In 2011, when Trump was still in the embryonic stage of learning how to roil the national political debate, he began insisting Obama wasn’t born in the U.S. Priebus, as the new chairman, had to field awkward questions about Trump’s “birther” antics, and while he made clear his own view that Obama was born in Hawaii, he never denounced Trump and Trump never recanted. How, I asked, could his plan to moderate his party’s image possibly withstand a nominee who’s a birther and has labeled Hispanics “rapists” and “drug dealers”?

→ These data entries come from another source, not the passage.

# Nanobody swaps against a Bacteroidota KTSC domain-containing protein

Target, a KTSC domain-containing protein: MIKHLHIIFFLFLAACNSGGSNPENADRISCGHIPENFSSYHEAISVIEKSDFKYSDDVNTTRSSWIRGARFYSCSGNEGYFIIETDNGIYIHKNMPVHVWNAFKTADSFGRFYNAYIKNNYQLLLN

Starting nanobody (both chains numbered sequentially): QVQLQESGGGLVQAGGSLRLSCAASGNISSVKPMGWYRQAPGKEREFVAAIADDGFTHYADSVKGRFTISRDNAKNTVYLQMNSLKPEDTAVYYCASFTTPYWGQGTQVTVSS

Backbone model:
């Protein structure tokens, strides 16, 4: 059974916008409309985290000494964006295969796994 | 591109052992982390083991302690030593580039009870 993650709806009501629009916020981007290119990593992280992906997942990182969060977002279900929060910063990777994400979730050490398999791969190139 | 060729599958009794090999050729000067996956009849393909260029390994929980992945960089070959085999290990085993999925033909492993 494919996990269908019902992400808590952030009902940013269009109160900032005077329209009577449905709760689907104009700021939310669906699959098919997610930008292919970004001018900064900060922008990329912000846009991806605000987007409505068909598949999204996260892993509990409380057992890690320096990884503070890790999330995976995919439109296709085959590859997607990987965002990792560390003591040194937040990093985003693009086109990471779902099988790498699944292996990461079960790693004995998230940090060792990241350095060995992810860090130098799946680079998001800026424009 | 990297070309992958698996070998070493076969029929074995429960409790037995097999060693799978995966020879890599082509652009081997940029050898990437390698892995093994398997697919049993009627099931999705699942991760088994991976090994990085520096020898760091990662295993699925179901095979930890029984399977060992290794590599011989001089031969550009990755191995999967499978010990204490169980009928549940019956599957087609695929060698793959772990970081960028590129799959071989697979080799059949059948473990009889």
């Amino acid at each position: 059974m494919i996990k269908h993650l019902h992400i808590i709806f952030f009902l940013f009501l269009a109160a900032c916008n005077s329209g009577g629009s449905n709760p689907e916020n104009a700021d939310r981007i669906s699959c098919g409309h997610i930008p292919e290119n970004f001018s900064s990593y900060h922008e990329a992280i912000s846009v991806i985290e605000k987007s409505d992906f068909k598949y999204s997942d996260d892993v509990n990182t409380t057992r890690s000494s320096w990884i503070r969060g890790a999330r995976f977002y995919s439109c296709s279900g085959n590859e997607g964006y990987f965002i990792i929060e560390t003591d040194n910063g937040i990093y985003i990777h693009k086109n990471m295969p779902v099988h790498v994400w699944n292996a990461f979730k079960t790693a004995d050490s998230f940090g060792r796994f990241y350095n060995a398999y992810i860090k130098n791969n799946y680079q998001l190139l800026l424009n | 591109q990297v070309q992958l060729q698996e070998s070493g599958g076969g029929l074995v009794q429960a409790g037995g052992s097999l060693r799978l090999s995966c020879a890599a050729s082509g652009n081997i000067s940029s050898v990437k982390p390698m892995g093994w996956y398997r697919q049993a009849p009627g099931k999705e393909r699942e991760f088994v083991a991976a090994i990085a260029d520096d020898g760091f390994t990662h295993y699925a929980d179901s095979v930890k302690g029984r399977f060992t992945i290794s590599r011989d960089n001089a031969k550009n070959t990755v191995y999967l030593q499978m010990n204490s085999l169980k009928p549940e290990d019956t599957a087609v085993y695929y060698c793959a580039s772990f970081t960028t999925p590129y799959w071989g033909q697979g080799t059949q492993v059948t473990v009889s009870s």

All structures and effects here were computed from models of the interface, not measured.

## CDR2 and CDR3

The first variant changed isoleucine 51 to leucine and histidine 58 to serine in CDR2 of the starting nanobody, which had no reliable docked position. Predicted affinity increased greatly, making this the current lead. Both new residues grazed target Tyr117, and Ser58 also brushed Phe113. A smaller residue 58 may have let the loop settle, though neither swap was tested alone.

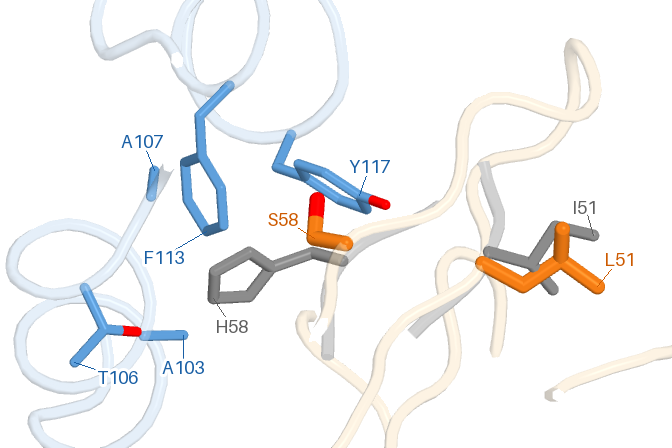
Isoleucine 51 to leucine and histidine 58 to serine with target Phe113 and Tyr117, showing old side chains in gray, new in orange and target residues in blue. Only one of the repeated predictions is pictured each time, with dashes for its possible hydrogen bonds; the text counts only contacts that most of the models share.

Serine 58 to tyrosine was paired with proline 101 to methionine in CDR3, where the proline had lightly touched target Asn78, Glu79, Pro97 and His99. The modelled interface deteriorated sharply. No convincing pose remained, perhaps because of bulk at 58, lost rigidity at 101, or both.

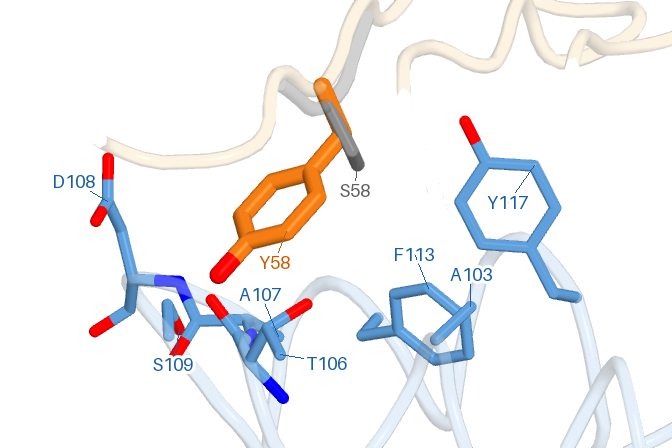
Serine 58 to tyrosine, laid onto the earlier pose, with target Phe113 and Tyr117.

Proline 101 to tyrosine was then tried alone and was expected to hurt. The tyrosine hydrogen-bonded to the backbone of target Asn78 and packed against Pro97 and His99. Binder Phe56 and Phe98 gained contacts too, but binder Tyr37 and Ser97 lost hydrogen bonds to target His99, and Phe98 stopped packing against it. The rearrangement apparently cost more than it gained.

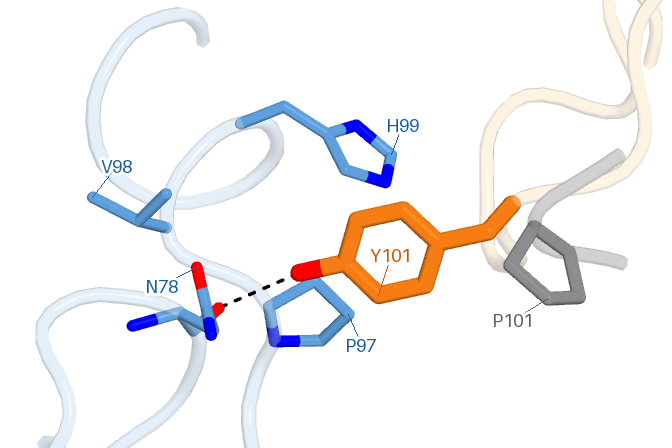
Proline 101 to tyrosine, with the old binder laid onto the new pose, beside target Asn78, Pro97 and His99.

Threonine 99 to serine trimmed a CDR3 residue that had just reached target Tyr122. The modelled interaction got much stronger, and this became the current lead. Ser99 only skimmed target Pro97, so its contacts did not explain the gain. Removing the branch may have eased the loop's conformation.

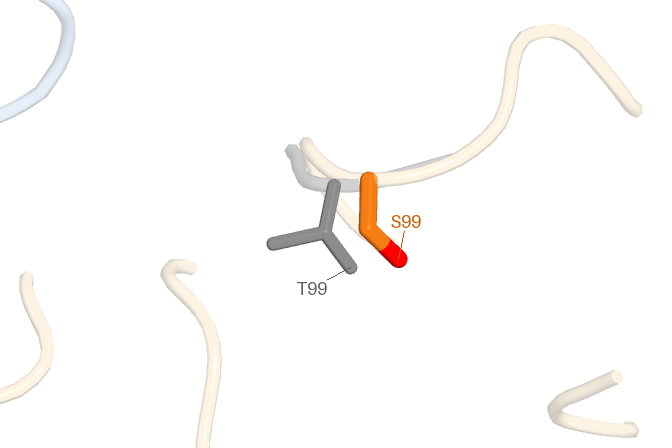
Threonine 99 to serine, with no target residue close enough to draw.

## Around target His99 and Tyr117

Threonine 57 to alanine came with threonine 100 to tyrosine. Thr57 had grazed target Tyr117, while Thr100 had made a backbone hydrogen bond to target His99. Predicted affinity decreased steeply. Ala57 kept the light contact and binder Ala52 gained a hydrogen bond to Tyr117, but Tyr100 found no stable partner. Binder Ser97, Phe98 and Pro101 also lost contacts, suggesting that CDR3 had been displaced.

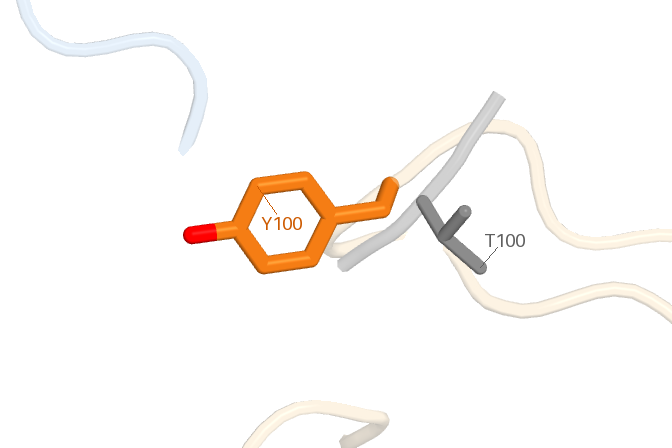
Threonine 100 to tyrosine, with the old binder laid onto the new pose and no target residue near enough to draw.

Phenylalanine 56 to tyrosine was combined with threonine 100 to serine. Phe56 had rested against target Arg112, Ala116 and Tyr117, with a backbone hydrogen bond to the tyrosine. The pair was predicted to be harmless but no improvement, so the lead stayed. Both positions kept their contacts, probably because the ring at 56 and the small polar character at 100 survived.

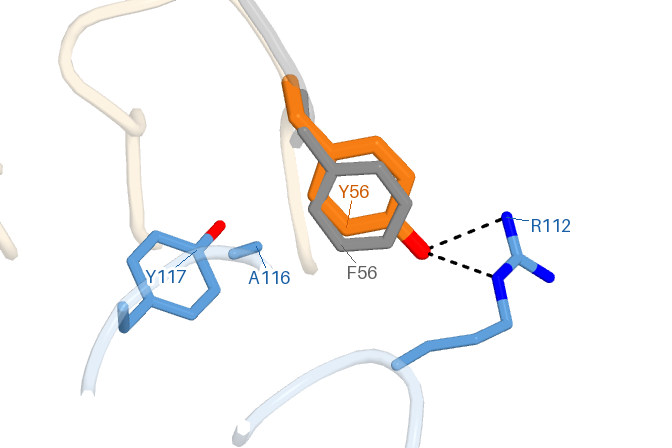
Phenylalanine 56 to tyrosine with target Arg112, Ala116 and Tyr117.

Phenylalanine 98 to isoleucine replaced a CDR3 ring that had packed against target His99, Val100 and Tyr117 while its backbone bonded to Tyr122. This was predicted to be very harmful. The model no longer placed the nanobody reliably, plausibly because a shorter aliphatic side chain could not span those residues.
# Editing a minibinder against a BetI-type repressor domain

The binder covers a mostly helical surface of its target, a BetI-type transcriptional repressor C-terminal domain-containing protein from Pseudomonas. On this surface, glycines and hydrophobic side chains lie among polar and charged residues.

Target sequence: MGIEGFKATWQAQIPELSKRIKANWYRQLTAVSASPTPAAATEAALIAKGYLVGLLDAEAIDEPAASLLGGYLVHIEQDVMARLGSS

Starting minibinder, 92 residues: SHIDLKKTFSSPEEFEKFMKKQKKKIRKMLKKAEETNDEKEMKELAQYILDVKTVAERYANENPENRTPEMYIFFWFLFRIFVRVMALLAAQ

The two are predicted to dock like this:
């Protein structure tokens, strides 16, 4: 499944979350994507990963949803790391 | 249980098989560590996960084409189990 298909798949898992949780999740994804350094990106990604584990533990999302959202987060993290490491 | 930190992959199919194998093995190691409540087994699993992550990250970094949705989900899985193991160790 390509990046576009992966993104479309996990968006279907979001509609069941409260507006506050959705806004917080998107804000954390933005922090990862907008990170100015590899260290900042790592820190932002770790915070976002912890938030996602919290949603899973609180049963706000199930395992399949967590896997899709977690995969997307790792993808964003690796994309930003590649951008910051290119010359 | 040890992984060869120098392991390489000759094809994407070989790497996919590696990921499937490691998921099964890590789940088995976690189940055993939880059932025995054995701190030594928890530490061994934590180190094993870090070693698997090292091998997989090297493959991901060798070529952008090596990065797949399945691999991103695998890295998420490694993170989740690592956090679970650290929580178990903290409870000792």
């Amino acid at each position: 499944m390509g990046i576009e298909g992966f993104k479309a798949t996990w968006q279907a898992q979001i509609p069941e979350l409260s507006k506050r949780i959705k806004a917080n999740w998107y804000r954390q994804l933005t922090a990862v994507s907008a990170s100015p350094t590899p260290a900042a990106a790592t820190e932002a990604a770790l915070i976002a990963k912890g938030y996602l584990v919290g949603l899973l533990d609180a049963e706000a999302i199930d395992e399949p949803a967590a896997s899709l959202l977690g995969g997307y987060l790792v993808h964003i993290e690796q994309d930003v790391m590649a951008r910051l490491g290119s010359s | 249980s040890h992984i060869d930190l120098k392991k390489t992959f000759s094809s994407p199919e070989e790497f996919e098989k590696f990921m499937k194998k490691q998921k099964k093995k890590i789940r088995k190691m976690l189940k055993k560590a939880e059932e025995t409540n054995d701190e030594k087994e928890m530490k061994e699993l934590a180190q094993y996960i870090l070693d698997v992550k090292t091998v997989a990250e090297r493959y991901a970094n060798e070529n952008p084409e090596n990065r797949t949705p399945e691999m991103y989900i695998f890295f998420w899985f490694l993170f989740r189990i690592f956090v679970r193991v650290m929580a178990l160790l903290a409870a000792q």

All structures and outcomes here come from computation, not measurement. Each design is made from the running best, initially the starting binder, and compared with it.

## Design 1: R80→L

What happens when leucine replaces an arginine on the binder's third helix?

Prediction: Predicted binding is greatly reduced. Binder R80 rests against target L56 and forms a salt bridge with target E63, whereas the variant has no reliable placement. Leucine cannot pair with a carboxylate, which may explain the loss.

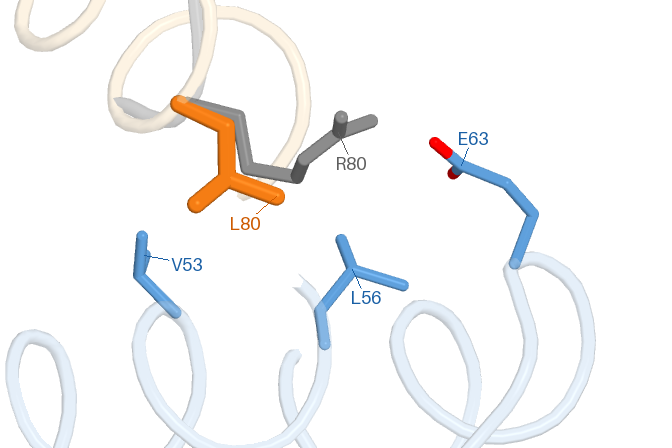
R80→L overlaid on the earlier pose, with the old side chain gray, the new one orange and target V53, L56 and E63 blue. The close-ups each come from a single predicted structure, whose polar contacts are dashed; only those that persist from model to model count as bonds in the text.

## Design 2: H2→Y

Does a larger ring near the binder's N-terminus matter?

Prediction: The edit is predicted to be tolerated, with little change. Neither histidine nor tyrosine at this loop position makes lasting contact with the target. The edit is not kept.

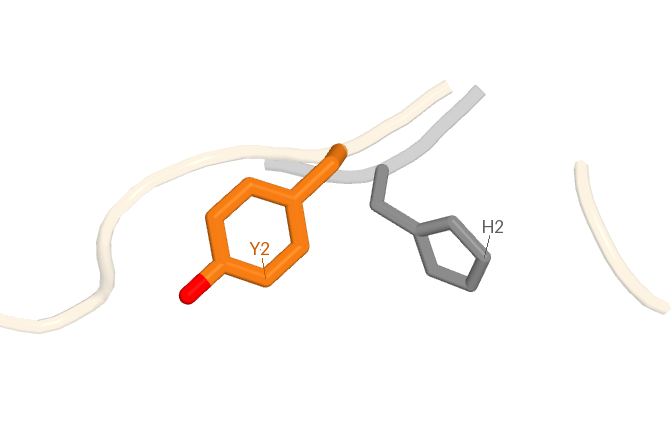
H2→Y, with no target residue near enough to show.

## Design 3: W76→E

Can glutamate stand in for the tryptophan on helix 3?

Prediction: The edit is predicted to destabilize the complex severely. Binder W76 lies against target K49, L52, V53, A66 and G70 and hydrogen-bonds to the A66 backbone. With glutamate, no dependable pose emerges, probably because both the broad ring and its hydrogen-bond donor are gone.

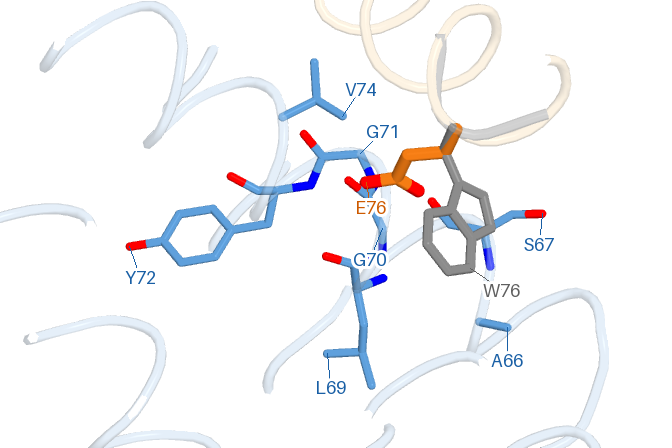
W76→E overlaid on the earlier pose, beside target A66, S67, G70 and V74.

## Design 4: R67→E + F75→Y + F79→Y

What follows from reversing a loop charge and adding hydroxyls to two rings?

Priebus reddened and replied, with Freudian clarity, “What the RNC doesn’t do, we’re not able to muzzle people and put a sock in people’s mouth and take duct tape out and tell people what they can say and can’t say. Nor is it fair to then criticize the national committee for something that some person says somewhere around the country.” He added, “I can’t be judged based on things I don’t control.”

..

“What do you know about—you know something about voter data and outcomes and messaging and microtargeting? I mean, what kind of expert are you?”

“I know that the public face of the party saying these things has driven his own negatives up astronomically high.”

“I’m not so sure about that. Did you see the poll yesterday that he actually had better numbers with black and Hispanic voters than Mitt Romney?”

“I did.”

“What did you think of it?”

“I was surprised.”

“OK, well, then you don’t know what you’re talking about.”

At this, Priebus’s deputy jumped in to announce that we were going off the record.

.. Trump criticized Ryan’s proposed entitlement cuts as unfair and politically foolish. “From a moral standpoint, I believe in it,” Trump told Ryan. “But you also have to get elected. And there’s no way a Republican is going to beat a Democrat when the Republican is saying, ‘We’re going to cut your Social Security’ and the Democrat is saying, ‘We’re going to keep it and give you more.’ ” Afterward, both sides offered platitudes, but Ryan didn’t endorse.